Nuh lebih menentukan menjawab perbedaan dari pada mobil listrik yang di canangkan Kemendikbud, dari hasil kerja sama juga dengan sebagian kampus seperti UI, UNS, ITB.

” Saya tak mempunyai ambisi politik. Mobil listrik udah dari 2012 kami rancang. Yang membedakan, dari permulaan udah lain. Kami berangkat dari research, lalu masuk system design. Jadi tidak sama dengan Esemka yang featurenya assembly, ” tutur Nuh

” Bila Esemka, komponen A serta B dirakit, berangkat. Ini (mobil listrik) tak demikian. Kami kuasai tehnologi terutama dahulu. Umpamanya, bagaimana tehnologi transmisi untuk mobil tanpa menggunakan bahan bakar, pengereman bagaimana.

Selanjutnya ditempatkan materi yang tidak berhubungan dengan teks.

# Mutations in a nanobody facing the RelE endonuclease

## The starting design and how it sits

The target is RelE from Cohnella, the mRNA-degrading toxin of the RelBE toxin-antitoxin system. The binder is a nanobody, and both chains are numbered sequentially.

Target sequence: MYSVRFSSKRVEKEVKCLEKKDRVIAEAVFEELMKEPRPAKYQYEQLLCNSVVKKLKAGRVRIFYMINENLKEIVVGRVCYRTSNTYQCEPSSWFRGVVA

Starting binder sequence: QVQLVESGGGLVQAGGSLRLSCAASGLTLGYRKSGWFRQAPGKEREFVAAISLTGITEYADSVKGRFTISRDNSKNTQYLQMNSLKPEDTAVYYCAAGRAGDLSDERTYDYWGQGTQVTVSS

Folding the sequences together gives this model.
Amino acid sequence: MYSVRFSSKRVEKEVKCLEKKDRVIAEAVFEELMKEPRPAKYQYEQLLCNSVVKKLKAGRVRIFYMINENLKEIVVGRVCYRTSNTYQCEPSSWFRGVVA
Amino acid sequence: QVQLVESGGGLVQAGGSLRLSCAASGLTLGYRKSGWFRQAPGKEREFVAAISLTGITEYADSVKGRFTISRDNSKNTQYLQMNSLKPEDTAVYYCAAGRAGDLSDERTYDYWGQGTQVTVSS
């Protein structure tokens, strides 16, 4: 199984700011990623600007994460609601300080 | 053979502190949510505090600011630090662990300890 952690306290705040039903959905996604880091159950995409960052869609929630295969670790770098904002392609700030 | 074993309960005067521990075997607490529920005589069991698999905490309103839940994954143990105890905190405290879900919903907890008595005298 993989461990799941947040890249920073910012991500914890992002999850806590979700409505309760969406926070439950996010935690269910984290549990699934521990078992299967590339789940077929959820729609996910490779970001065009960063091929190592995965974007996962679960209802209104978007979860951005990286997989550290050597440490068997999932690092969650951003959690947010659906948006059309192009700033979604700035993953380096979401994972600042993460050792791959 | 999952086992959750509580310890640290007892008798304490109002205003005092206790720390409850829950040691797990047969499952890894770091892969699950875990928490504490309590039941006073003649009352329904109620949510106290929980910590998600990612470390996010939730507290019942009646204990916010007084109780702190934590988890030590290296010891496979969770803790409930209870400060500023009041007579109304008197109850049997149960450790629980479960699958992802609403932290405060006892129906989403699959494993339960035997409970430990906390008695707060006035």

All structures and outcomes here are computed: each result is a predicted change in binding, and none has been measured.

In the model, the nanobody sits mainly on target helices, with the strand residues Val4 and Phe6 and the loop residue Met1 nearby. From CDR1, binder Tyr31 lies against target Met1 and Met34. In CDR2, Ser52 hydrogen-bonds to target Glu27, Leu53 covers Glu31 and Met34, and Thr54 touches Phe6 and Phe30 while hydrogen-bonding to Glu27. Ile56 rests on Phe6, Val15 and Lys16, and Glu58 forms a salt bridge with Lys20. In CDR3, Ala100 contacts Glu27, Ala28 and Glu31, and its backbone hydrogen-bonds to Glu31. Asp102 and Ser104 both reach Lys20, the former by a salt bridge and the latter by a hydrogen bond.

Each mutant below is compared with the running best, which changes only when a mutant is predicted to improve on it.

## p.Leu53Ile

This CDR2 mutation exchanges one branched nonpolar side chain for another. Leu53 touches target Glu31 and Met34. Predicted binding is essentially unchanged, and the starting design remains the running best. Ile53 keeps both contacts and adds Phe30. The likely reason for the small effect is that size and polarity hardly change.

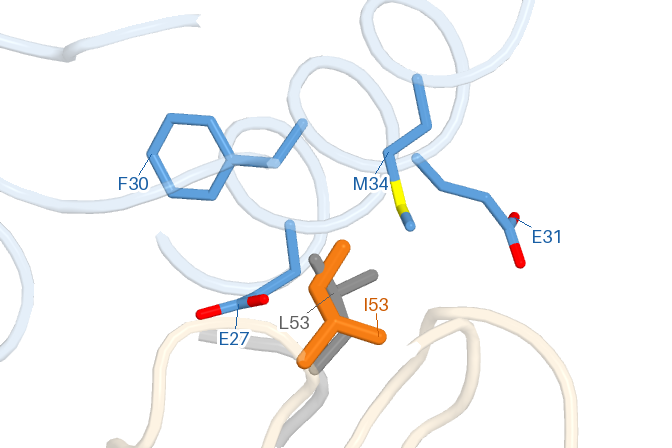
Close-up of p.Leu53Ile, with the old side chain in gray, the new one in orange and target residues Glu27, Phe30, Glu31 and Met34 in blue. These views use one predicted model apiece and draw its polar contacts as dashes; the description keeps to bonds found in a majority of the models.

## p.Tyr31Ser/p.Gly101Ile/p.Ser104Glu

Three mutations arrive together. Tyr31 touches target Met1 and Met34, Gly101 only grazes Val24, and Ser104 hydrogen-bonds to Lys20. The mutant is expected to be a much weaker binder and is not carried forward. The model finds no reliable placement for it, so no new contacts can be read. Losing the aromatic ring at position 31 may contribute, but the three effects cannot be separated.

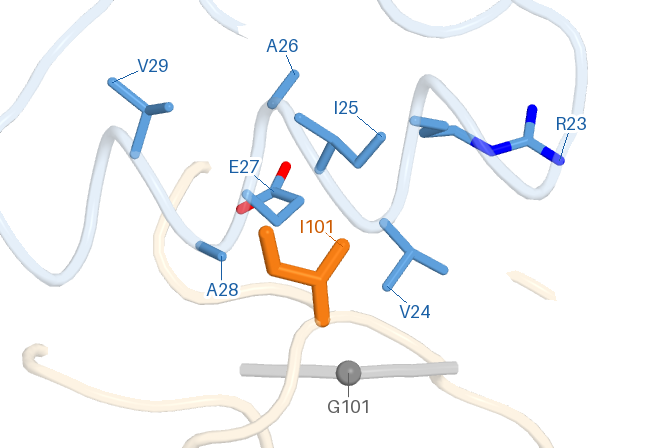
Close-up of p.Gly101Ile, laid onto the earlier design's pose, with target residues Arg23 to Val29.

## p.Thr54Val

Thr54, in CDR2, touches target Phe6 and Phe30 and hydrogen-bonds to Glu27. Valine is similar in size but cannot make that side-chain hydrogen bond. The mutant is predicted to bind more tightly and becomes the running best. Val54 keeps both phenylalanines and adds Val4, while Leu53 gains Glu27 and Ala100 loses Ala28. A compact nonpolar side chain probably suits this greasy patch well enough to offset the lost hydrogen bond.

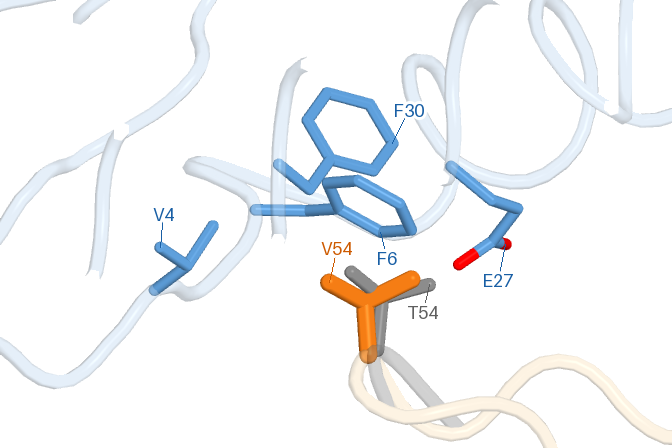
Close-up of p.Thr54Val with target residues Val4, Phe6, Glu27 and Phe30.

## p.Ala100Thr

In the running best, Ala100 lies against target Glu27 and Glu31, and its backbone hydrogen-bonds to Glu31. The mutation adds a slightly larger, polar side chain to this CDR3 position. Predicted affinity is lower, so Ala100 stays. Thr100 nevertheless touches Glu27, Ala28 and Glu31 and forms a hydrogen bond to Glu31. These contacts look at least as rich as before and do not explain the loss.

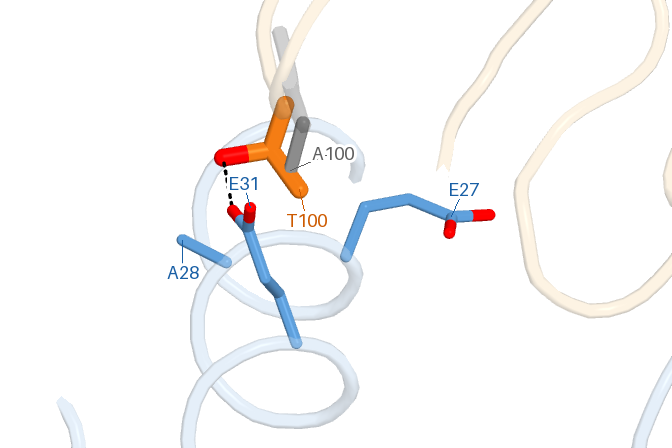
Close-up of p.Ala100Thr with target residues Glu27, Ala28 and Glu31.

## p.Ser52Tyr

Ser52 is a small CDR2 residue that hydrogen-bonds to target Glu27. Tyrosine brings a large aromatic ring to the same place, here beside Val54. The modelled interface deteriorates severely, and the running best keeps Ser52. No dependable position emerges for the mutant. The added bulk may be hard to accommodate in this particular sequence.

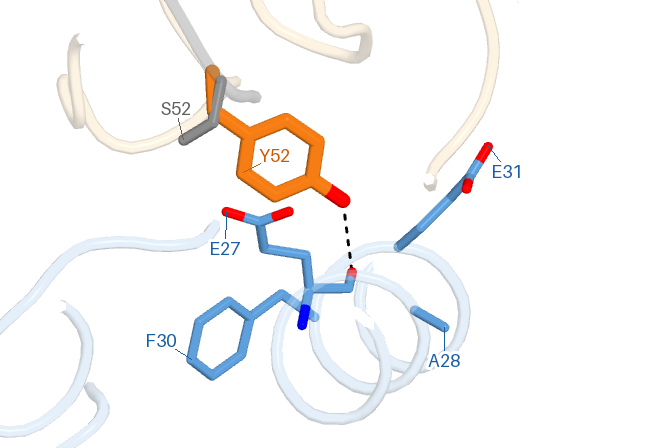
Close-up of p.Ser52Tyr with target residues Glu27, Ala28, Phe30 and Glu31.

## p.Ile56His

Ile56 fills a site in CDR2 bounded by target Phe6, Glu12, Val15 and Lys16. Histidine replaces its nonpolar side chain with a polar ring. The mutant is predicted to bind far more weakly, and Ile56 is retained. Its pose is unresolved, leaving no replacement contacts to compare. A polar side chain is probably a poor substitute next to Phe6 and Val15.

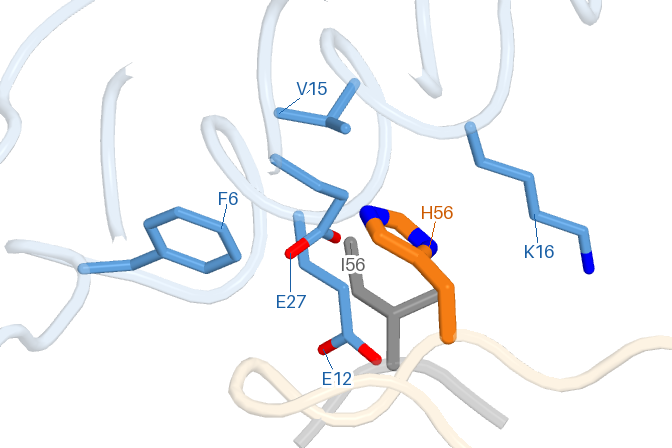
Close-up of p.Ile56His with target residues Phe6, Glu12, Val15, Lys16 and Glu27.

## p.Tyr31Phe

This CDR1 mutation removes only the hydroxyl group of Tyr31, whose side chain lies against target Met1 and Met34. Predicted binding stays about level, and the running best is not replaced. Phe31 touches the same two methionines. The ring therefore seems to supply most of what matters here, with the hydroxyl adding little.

Dan Motornya seperti apa, serta recharging seperti apa, itu yang kami kuasai dahulu, ” lanjutnya.

Mobil listrik terbaru

Nuh memberi tambahan, sesudah tehnologi mobil listrik telah dikuasai, maka bakal masuk fase ke-2 yaitu system design. Dan Seperti bagaimana membuat sasis mobil, dengan berat mobil, kemampuan motor, hingga daya yang dipakai.

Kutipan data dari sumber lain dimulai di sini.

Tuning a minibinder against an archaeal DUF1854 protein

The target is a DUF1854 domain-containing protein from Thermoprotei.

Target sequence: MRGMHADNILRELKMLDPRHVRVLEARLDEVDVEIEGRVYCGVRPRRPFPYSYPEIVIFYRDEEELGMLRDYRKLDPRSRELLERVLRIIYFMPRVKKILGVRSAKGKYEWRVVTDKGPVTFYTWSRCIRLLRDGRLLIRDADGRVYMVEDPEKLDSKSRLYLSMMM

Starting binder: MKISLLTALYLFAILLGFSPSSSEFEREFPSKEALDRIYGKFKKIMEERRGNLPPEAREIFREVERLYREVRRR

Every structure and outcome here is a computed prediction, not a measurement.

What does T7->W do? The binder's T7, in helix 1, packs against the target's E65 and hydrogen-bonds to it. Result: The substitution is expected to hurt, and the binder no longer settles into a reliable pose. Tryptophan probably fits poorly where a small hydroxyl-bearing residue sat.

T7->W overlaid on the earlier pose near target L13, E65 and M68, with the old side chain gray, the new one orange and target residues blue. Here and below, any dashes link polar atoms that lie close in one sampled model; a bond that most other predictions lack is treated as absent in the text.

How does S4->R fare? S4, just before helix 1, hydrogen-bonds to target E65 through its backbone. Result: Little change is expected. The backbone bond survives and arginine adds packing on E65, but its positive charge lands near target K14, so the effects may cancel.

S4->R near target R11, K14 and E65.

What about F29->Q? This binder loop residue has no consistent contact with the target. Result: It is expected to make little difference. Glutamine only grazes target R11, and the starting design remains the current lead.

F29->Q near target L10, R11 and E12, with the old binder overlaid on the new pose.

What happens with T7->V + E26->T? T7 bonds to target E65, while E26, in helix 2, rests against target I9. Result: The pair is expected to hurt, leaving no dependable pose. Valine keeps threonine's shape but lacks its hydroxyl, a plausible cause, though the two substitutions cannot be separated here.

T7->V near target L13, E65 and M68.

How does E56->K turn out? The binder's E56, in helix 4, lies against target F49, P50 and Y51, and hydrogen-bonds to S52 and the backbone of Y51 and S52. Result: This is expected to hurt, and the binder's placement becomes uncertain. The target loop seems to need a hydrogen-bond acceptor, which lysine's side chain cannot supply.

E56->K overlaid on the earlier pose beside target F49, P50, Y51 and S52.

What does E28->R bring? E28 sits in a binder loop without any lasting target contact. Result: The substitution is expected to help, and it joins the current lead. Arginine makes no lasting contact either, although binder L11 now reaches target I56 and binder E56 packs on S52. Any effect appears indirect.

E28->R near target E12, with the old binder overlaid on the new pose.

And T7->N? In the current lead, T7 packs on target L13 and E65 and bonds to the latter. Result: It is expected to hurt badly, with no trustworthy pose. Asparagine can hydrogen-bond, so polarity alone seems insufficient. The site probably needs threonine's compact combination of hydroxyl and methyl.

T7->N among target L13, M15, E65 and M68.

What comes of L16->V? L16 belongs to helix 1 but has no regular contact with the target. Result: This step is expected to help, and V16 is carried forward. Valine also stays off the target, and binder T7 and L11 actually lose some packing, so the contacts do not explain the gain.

” Mobil listrik membuat sendiri dari chasis, berat, kemampuan motor. Itu hingga dihitung hingga berapakah jam jalan untuk jalan tanjakan, katakan 20 derajat kemiringannya, berapakah daya yang dipakai. Setiap 100 km. dievaluasi. Ada titik evaluasi. Jadi dari berangkatnya saja telah lain, ” paparnya.

Untuk masalah harga mobil esemka dari kabar terakhir perkiraan di bandrol dengan harga Rp. 140 juta/unit.